*** Given data
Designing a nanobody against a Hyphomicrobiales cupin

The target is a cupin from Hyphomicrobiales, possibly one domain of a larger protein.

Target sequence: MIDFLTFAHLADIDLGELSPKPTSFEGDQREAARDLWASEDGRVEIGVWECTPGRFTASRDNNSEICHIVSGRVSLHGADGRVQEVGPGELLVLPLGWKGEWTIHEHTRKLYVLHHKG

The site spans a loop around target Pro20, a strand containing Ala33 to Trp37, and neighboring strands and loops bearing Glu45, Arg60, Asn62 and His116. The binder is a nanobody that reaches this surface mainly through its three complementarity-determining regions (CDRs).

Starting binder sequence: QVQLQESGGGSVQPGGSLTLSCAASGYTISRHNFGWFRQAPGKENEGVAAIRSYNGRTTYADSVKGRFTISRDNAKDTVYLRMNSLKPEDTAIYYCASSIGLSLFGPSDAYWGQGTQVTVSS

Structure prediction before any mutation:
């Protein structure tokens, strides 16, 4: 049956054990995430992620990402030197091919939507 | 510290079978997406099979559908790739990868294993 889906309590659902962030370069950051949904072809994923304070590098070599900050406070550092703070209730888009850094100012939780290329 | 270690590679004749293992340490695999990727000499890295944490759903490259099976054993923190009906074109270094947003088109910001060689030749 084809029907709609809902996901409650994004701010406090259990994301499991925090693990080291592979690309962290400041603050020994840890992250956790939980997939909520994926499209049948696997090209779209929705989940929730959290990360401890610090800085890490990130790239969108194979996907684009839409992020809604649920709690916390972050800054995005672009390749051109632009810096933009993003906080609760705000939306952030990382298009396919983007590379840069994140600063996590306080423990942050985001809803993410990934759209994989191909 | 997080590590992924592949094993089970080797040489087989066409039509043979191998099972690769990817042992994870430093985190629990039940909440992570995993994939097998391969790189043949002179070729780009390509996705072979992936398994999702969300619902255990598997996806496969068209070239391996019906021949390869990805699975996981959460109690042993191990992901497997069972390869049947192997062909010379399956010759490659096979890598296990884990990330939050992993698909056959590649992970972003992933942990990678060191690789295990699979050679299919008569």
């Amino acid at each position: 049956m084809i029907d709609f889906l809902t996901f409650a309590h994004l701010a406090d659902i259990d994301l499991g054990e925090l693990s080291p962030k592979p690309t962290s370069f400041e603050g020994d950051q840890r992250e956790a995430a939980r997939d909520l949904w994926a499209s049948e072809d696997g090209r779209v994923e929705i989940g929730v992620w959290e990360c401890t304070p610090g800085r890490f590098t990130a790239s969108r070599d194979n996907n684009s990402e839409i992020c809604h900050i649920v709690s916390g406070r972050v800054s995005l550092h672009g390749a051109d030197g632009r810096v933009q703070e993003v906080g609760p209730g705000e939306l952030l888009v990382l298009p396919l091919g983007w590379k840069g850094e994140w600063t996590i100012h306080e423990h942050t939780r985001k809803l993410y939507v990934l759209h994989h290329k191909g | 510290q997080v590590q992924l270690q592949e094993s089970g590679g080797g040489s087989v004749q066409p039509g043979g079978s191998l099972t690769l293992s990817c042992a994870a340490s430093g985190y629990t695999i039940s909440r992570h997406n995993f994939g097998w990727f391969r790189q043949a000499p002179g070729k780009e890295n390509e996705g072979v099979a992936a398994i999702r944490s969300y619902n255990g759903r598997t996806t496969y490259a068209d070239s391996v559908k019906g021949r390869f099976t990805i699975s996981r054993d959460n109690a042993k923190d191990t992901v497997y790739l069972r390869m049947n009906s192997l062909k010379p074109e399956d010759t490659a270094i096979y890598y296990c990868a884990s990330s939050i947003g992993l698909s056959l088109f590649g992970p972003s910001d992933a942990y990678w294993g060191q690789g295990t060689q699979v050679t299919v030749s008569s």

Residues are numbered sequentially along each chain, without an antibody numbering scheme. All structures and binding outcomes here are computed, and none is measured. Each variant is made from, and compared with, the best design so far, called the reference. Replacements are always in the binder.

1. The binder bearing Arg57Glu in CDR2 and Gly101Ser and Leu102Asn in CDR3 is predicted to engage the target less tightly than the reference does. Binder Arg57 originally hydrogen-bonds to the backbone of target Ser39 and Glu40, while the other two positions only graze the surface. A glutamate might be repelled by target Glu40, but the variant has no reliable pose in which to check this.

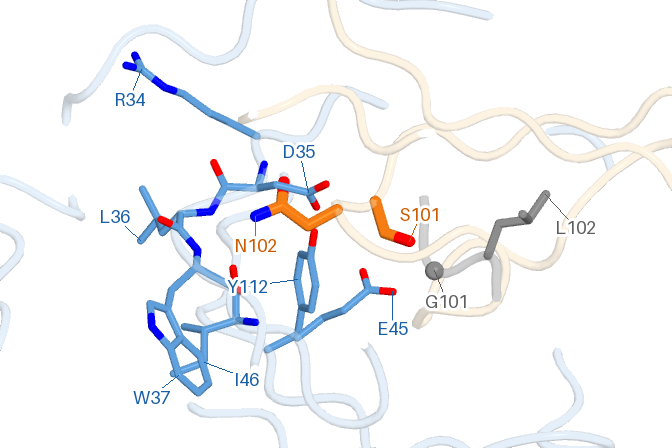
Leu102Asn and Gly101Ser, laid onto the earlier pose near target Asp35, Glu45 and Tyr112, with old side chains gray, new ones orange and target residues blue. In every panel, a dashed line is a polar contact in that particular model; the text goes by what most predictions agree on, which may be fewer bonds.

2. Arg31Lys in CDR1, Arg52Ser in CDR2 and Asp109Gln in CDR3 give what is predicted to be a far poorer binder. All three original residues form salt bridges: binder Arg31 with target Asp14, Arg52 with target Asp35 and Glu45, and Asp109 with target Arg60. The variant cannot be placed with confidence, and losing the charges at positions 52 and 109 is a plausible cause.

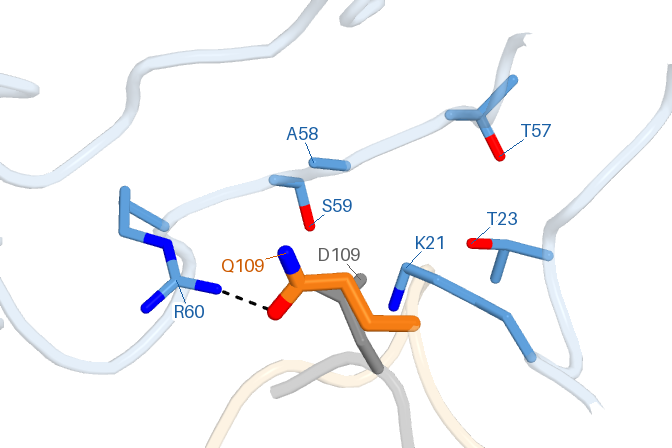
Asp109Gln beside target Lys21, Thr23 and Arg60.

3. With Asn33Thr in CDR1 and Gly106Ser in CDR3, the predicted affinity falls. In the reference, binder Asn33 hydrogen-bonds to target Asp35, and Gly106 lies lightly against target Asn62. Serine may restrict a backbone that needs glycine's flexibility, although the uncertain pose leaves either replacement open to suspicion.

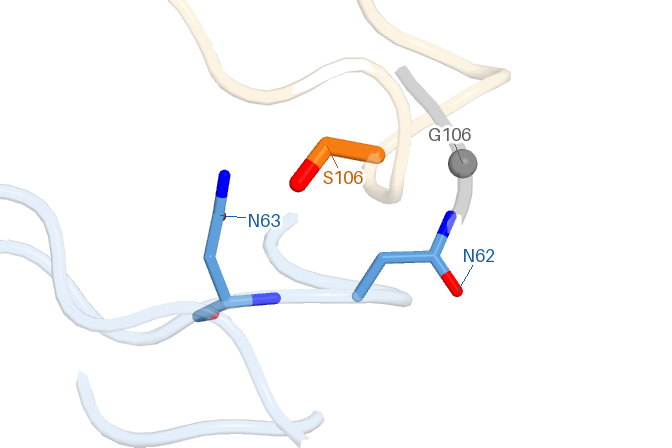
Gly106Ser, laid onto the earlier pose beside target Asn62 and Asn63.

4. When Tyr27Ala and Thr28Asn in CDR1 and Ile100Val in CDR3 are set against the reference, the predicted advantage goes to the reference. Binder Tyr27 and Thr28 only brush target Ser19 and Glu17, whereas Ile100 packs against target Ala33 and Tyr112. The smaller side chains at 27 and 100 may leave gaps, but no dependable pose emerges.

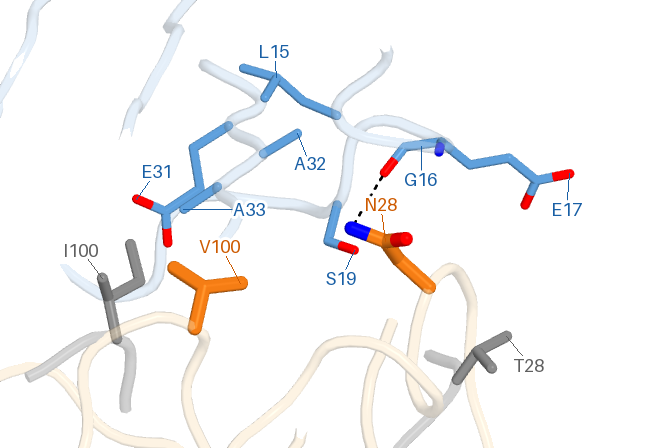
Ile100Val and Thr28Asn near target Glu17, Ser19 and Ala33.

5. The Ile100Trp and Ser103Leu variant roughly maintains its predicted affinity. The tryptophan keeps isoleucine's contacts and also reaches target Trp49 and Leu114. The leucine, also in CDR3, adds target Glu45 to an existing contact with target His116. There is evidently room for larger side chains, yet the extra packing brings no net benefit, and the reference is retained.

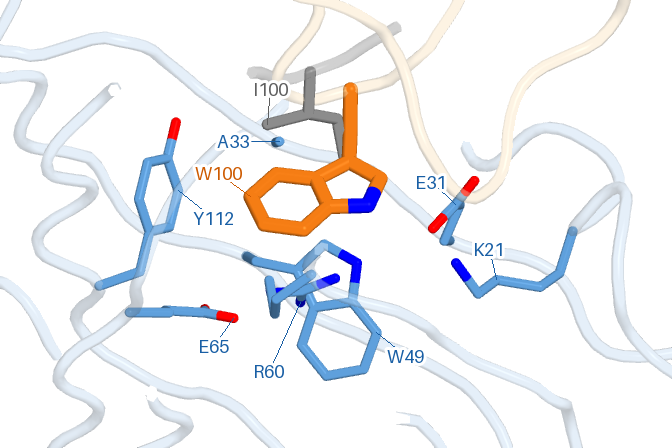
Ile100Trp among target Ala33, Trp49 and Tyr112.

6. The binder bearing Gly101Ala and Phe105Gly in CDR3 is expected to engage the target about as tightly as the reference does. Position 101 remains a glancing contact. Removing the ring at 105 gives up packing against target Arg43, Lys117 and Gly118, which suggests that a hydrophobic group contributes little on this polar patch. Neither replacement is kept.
******
What needs to be done:
Lines in the records above that carry the word "reaches" are to be located and copied.

The completed task:
The site spans a loop around target Pro20, a strand containing Ala33 to Trp37, and neighboring strands and loops bearing Glu45, Arg60, Asn62 and His116. The binder is a nanobody that reaches this surface mainly through its three complementarity-determining regions (CDRs).
5. The Ile100Trp and Ser103Leu variant roughly maintains its predicted affinity. The tryptophan keeps isoleucine's contacts and also reaches target Trp49 and Leu114. The leucine, also in CDR3, adds target Glu45 to an existing contact with target His116. There is evidently room for larger side chains, yet the extra packing brings no net benefit, and the reference is retained.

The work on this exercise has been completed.